#### ASSIGNED TASK
Give back exactly the lines of the material below, starting with the line with "Expert: Again the" and going on through the line with "User: What does M13F/E38D/P52E do?".

#### ENTRIES SUPPLIED
----
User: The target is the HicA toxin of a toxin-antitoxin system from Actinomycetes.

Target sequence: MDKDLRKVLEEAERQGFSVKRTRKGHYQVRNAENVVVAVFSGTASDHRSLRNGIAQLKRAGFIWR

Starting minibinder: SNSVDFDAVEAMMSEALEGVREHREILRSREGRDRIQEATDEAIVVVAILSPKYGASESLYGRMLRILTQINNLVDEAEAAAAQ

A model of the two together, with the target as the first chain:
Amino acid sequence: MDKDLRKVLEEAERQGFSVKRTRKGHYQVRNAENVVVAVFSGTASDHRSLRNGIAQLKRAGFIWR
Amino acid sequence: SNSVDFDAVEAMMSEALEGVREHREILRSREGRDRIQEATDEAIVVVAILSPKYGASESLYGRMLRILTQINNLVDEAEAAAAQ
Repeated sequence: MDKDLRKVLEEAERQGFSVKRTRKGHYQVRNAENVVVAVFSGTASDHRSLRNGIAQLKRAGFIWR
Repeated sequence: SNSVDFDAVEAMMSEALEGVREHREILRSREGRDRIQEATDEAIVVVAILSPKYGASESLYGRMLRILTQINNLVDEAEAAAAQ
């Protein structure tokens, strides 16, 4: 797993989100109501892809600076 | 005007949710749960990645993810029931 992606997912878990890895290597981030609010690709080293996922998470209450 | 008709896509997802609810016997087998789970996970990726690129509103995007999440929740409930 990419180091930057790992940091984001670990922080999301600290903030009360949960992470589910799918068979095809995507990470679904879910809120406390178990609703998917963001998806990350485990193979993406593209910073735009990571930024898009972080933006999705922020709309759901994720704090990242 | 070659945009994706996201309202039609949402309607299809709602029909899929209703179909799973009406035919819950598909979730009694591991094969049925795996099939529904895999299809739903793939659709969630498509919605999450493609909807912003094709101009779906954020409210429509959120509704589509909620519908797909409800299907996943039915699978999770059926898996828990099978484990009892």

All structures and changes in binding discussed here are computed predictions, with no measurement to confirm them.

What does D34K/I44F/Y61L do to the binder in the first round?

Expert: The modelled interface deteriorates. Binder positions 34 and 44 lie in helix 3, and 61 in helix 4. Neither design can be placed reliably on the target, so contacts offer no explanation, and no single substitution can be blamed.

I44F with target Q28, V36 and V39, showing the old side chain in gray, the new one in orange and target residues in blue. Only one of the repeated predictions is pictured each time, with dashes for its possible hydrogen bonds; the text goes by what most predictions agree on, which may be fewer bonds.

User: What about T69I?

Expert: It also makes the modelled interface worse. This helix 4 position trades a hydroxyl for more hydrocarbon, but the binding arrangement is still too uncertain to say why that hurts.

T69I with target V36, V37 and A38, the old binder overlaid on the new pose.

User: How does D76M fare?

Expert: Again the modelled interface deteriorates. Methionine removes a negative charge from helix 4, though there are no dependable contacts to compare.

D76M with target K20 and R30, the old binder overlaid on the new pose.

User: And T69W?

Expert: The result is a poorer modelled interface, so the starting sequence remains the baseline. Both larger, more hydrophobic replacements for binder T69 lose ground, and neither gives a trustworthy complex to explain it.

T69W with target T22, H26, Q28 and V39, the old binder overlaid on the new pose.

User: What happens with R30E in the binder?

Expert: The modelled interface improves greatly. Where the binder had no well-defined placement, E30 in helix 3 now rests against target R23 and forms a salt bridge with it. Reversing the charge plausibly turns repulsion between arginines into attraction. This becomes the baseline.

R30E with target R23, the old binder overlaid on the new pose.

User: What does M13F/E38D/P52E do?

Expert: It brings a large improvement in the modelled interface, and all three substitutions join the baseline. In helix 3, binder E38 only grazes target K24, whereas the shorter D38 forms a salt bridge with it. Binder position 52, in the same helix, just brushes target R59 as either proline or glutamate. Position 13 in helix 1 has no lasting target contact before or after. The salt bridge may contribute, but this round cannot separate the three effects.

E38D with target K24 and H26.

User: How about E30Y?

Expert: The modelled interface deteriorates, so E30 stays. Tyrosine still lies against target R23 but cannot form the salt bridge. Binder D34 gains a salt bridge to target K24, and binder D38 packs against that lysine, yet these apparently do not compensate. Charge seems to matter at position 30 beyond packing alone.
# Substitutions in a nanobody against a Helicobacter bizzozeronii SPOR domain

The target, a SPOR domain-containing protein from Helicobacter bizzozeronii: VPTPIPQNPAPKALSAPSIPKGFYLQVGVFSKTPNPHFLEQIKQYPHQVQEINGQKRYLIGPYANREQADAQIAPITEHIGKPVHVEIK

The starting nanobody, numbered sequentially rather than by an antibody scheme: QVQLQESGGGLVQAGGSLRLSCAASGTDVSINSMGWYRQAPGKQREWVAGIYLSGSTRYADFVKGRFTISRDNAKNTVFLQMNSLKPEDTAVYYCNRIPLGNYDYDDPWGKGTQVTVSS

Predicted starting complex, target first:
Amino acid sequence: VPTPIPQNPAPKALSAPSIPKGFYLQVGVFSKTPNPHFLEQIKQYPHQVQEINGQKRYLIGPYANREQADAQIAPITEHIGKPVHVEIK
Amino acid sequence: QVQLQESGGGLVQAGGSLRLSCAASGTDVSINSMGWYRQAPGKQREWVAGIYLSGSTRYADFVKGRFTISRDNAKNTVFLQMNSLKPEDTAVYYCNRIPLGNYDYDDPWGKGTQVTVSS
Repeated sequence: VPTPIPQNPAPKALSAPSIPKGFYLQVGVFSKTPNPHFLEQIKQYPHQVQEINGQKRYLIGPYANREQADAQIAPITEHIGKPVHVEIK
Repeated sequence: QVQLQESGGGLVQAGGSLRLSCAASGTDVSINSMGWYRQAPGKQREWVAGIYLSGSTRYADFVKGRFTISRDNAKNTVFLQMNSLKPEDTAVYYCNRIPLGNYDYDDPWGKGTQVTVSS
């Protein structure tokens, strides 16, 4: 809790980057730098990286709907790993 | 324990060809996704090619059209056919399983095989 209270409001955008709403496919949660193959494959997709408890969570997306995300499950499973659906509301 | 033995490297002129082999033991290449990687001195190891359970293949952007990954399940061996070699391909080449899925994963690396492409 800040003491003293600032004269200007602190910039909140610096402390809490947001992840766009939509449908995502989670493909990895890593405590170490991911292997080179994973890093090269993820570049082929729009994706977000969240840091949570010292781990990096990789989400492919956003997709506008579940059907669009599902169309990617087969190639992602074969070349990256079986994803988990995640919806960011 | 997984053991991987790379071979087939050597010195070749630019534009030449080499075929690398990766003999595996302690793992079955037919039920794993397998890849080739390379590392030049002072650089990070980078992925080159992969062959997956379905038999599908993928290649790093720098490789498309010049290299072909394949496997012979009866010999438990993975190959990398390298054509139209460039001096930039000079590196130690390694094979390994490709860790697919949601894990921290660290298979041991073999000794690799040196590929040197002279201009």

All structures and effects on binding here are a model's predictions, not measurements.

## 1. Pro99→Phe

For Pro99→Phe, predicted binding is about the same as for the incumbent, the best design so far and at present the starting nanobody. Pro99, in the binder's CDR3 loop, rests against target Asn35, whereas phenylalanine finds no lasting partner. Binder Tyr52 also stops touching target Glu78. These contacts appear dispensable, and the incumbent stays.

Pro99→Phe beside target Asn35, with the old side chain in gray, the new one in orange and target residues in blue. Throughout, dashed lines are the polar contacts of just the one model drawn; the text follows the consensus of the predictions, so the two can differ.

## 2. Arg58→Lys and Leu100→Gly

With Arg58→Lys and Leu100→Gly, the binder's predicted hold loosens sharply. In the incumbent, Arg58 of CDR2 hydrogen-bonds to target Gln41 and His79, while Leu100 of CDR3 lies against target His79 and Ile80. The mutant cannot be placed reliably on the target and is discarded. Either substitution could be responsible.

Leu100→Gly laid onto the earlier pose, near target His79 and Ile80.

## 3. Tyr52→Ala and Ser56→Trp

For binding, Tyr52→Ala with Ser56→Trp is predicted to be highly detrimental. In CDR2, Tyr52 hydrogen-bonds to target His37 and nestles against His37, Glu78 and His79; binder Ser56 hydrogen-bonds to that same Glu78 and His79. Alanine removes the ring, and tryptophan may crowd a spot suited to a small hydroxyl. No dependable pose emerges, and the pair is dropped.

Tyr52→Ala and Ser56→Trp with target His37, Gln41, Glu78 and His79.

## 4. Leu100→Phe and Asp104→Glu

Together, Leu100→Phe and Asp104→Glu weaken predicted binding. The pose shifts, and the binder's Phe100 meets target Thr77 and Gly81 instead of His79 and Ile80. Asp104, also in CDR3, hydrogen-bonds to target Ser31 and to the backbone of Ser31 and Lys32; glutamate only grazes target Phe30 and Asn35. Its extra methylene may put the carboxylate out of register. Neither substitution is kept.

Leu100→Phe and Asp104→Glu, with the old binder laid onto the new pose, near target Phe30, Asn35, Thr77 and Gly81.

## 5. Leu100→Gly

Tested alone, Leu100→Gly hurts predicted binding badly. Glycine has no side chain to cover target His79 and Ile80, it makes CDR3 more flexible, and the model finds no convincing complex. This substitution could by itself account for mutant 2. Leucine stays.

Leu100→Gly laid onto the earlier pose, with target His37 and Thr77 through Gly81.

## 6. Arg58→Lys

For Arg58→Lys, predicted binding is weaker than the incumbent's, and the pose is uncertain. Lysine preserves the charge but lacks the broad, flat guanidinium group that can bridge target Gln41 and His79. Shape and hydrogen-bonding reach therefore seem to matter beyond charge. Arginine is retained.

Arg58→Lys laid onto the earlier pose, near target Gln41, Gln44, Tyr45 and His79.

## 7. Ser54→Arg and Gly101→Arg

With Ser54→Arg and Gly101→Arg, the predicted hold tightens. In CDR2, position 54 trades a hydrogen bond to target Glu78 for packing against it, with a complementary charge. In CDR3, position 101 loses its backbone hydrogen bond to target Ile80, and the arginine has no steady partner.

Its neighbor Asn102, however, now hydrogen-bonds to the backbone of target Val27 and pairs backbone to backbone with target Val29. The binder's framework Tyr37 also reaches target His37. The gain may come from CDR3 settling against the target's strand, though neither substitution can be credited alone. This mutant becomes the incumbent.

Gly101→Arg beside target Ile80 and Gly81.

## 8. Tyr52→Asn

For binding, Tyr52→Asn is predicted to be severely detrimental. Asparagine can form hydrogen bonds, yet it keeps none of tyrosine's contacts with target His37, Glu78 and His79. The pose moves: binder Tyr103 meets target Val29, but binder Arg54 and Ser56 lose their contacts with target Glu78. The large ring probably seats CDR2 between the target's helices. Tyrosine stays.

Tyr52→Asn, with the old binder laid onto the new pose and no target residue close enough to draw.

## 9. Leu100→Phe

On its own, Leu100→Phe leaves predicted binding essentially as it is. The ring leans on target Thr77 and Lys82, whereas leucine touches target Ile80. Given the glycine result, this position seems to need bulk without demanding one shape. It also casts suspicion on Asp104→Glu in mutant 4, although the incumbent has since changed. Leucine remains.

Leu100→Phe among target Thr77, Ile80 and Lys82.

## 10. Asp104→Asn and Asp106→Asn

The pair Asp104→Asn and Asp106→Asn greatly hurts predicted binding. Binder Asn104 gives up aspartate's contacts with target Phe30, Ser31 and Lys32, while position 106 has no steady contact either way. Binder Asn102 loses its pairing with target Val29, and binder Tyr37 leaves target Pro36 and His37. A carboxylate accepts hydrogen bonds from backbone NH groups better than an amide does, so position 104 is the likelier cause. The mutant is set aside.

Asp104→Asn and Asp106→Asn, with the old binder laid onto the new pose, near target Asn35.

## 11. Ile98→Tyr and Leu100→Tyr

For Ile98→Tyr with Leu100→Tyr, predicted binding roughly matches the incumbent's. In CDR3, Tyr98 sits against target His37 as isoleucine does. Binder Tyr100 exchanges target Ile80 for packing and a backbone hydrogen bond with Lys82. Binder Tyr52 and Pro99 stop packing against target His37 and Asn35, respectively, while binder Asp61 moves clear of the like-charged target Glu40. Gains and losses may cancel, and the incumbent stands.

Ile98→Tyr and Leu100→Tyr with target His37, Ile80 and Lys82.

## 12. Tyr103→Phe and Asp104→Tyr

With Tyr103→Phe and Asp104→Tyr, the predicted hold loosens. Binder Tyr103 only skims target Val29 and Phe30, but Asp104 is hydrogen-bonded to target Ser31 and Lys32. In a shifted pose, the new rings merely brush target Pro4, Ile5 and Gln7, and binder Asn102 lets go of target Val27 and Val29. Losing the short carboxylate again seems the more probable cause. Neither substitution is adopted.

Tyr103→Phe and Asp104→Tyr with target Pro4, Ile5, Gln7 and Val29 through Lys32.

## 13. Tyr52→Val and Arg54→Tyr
----
#### TASK ANSWER
Expert: Again the modelled interface deteriorates. Methionine removes a negative charge from helix 4, though there are no dependable contacts to compare.

D76M with target K20 and R30, the old binder overlaid on the new pose.

User: And T69W?

Expert: The result is a poorer modelled interface, so the starting sequence remains the baseline. Both larger, more hydrophobic replacements for binder T69 lose ground, and neither gives a trustworthy complex to explain it.

T69W with target T22, H26, Q28 and V39, the old binder overlaid on the new pose.

User: What happens with R30E in the binder?

Expert: The modelled interface improves greatly. Where the binder had no well-defined placement, E30 in helix 3 now rests against target R23 and forms a salt bridge with it. Reversing the charge plausibly turns repulsion between arginines into attraction. This becomes the baseline.

R30E with target R23, the old binder overlaid on the new pose.

User: What does M13F/E38D/P52E do?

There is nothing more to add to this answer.